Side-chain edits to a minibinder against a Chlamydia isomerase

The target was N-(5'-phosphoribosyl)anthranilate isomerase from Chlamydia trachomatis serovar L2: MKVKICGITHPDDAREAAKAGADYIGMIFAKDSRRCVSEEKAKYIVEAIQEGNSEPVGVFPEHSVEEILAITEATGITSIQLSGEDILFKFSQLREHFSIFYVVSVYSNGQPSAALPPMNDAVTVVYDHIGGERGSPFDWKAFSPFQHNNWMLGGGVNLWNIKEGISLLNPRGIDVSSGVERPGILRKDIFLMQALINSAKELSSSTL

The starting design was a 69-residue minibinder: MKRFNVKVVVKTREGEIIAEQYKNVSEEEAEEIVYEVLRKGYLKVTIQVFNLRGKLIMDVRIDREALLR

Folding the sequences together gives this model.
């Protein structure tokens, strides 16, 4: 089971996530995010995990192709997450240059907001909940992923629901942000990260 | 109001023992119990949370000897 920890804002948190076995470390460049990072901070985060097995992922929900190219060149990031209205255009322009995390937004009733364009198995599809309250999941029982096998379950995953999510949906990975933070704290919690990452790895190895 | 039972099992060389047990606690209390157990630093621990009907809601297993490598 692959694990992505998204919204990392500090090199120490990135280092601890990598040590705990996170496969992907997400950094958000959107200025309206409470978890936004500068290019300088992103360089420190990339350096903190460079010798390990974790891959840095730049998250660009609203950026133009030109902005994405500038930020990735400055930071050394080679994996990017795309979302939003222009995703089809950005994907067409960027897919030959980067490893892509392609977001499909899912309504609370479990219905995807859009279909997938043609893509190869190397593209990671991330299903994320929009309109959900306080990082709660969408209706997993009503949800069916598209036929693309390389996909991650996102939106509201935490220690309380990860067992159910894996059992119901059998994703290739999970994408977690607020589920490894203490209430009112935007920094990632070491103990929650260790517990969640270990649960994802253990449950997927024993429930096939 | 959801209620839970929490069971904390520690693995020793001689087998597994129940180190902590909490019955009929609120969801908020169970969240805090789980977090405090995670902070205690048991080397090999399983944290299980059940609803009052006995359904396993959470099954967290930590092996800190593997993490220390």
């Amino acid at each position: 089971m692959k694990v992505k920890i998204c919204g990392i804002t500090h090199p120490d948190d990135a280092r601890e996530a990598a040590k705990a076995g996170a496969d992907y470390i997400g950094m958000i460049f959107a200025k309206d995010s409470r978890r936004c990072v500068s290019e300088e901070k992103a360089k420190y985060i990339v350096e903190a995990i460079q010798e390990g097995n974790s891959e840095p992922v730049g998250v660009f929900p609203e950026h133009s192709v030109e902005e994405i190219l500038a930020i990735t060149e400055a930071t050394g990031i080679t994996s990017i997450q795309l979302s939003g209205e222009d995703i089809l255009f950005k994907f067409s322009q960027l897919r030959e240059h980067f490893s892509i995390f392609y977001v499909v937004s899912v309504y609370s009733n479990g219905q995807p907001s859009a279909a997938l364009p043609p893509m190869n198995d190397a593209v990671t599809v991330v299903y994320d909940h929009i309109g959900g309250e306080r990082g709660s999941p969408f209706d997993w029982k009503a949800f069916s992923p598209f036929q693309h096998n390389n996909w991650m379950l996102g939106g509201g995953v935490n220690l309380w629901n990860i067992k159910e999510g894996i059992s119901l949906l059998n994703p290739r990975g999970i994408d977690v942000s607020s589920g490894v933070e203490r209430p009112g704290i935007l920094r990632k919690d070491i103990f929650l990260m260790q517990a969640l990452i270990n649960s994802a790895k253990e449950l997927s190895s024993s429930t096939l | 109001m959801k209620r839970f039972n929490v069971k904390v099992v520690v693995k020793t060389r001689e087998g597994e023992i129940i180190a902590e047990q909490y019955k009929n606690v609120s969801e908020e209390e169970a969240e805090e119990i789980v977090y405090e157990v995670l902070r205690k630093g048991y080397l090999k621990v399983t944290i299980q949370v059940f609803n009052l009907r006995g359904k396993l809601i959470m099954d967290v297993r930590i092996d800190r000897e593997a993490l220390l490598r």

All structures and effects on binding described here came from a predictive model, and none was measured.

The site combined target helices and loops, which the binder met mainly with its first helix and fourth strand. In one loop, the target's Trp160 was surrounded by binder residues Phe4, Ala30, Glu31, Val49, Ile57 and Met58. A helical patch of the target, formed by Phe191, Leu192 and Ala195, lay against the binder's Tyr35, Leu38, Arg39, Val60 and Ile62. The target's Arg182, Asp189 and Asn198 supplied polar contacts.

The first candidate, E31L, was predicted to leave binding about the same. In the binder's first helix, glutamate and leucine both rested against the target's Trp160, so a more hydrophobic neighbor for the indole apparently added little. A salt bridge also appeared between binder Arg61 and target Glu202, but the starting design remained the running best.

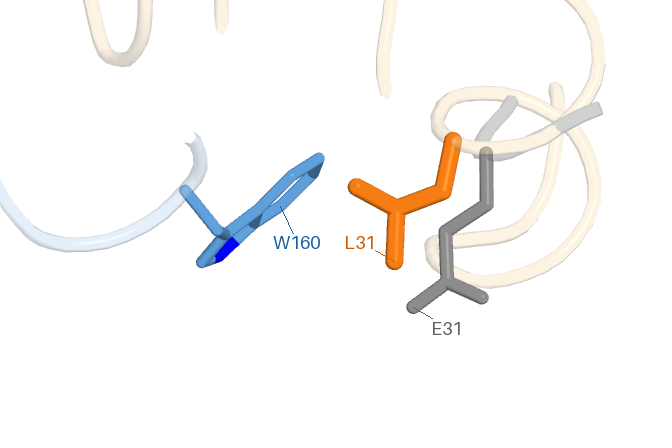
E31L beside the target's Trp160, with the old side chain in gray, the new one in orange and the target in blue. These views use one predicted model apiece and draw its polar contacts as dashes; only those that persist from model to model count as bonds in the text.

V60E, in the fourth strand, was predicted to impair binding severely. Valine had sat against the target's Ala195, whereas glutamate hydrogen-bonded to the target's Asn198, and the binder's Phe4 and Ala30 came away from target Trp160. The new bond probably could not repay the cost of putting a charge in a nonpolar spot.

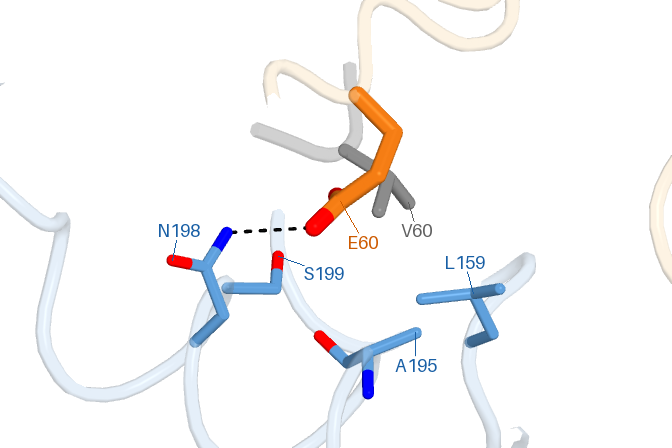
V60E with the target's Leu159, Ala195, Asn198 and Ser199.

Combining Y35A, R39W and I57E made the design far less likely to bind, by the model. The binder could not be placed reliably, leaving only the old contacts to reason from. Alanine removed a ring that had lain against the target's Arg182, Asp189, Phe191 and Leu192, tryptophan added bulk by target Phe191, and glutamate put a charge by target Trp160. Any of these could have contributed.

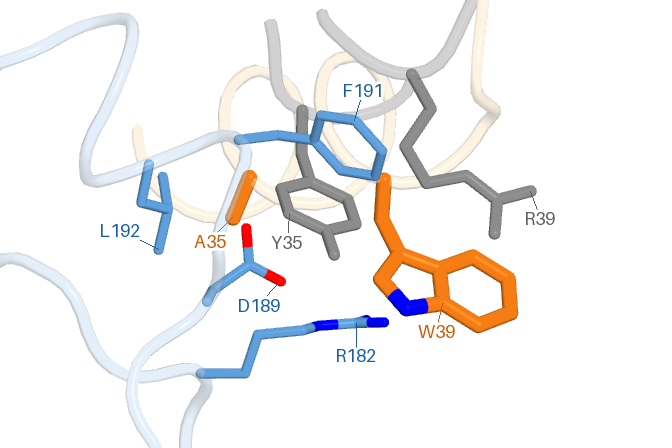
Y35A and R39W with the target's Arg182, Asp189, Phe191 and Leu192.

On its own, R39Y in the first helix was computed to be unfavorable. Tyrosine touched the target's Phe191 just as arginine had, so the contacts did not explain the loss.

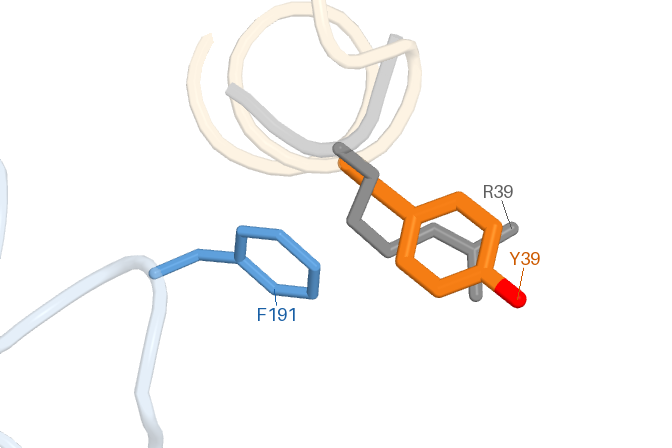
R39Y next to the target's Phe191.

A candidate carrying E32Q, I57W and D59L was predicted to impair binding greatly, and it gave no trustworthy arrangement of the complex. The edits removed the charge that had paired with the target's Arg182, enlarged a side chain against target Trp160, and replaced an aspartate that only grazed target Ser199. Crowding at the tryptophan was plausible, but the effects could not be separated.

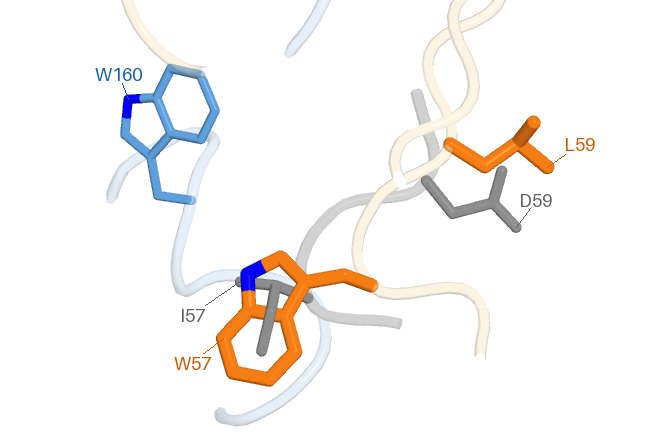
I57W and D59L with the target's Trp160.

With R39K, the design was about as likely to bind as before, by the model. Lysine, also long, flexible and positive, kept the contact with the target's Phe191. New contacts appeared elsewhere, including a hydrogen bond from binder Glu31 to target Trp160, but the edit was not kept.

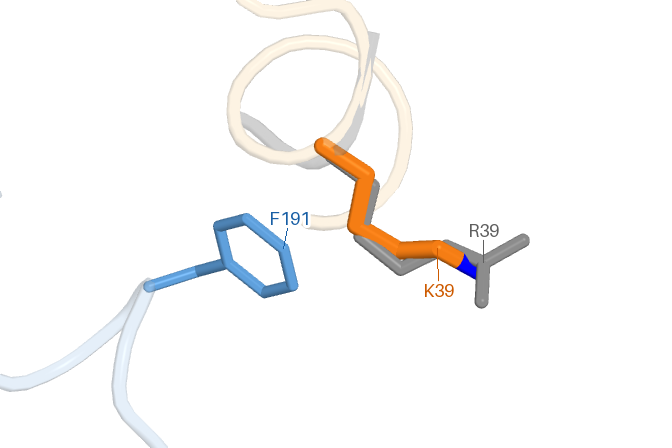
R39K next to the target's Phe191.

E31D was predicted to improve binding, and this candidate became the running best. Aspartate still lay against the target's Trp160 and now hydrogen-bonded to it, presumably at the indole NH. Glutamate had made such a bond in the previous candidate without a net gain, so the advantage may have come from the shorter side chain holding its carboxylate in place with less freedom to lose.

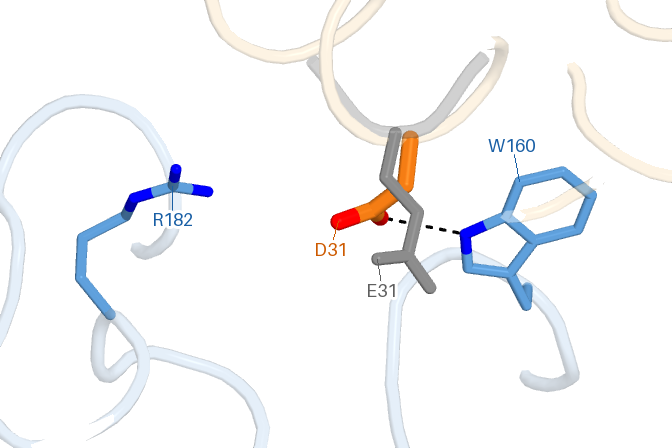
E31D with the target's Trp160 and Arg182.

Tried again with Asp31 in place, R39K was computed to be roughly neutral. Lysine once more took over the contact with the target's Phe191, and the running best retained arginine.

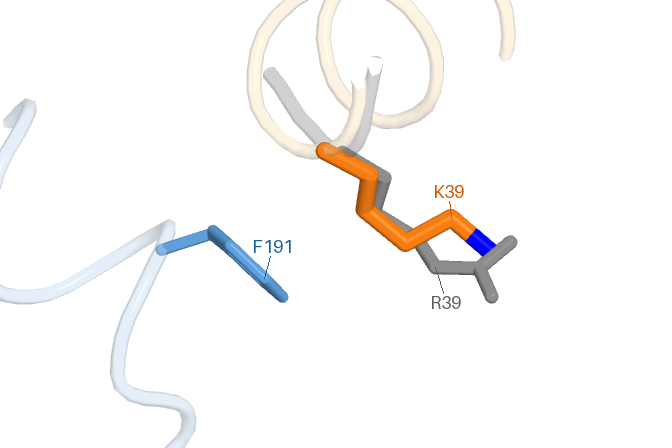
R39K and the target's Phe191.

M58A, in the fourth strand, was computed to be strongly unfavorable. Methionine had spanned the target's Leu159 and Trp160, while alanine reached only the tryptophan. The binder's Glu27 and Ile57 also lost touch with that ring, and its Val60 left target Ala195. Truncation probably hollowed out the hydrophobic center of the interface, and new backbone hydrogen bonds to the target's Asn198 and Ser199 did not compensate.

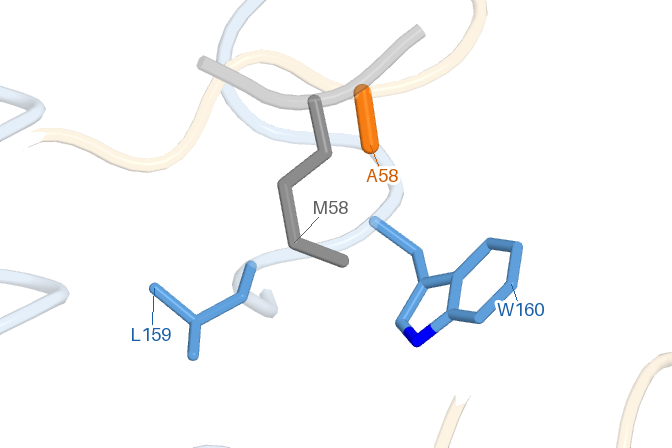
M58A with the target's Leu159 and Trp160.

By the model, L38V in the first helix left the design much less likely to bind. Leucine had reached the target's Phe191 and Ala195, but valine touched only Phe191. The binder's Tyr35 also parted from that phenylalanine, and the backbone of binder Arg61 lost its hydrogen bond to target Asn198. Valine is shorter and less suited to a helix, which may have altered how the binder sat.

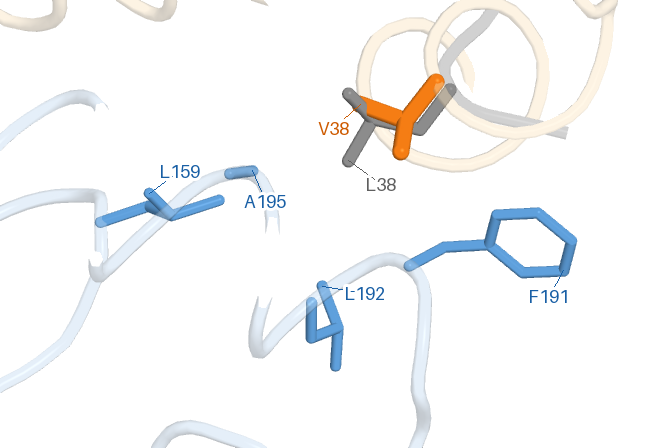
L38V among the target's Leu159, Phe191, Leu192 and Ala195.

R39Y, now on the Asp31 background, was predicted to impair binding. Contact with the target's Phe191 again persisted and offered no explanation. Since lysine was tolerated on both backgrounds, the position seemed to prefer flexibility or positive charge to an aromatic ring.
--------
▶ **Exercise goal**: Leave the pictures out, and transcribe exactly the lines above starting at the one that contains "On its own, R39Y" and ending at the one that contains "R39K and the target's Phe191.".

▶ **Answer section**:
On its own, R39Y in the first helix was computed to be unfavorable. Tyrosine touched the target's Phe191 just as arginine had, so the contacts did not explain the loss.

R39Y next to the target's Phe191.

A candidate carrying E32Q, I57W and D59L was predicted to impair binding greatly, and it gave no trustworthy arrangement of the complex. The edits removed the charge that had paired with the target's Arg182, enlarged a side chain against target Trp160, and replaced an aspartate that only grazed target Ser199. Crowding at the tryptophan was plausible, but the effects could not be separated.

I57W and D59L with the target's Trp160.

With R39K, the design was about as likely to bind as before, by the model. Lysine, also long, flexible and positive, kept the contact with the target's Phe191. New contacts appeared elsewhere, including a hydrogen bond from binder Glu31 to target Trp160, but the edit was not kept.

R39K next to the target's Phe191.

E31D was predicted to improve binding, and this candidate became the running best. Aspartate still lay against the target's Trp160 and now hydrogen-bonded to it, presumably at the indole NH. Glutamate had made such a bond in the previous candidate without a net gain, so the advantage may have come from the shorter side chain holding its carboxylate in place with less freedom to lose.

E31D with the target's Trp160 and Arg182.

Tried again with Asp31 in place, R39K was computed to be roughly neutral. Lysine once more took over the contact with the target's Phe191, and the running best retained arginine.

R39K and the target's Phe191.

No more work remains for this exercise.